AIM OF THE EXERCISE: Below are the records. Count the lines containing the string "target", and reply with the number alone.

[Records from a data collection]
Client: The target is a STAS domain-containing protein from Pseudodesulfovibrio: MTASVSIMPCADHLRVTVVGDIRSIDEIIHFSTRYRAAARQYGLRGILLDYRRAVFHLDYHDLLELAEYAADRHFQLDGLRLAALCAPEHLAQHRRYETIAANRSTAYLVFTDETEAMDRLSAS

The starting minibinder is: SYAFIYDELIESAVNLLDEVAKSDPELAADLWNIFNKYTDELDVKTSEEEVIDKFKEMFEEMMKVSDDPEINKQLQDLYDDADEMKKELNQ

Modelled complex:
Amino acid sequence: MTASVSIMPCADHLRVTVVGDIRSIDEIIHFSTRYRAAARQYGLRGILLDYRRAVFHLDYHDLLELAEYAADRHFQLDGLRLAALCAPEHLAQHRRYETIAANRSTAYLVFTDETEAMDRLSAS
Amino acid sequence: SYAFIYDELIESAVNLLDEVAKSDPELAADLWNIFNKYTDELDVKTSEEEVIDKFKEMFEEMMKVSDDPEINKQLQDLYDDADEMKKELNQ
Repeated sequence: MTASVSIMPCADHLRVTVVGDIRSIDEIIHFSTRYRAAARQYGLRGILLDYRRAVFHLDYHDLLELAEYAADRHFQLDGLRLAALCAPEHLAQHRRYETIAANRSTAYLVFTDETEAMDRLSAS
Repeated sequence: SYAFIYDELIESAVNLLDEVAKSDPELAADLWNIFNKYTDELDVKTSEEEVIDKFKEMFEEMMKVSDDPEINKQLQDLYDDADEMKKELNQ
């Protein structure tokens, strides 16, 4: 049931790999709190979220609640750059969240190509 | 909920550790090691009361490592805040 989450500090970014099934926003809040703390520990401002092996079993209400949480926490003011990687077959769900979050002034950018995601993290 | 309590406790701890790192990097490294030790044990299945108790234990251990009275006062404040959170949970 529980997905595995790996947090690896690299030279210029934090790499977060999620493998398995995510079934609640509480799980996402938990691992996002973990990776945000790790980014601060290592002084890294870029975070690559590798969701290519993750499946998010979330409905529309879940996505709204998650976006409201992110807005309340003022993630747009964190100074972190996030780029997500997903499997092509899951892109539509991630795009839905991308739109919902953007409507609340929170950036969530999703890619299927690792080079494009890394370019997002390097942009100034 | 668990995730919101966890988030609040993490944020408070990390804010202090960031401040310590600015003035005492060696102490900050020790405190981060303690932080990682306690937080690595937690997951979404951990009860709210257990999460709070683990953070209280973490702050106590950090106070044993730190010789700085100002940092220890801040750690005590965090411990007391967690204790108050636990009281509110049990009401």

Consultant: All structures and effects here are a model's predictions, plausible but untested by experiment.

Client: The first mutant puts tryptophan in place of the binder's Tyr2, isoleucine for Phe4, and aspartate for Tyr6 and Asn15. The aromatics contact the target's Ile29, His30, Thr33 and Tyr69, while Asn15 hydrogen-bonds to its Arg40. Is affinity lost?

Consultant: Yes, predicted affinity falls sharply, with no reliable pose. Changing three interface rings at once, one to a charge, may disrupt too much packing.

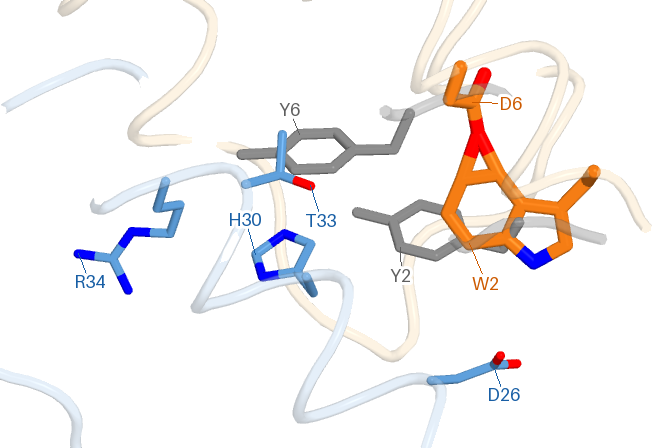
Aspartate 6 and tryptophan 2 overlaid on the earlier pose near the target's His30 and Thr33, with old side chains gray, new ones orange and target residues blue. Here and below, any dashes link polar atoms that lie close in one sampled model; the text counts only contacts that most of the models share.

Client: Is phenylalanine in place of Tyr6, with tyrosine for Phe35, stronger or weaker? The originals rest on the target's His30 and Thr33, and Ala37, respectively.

RESULT: 4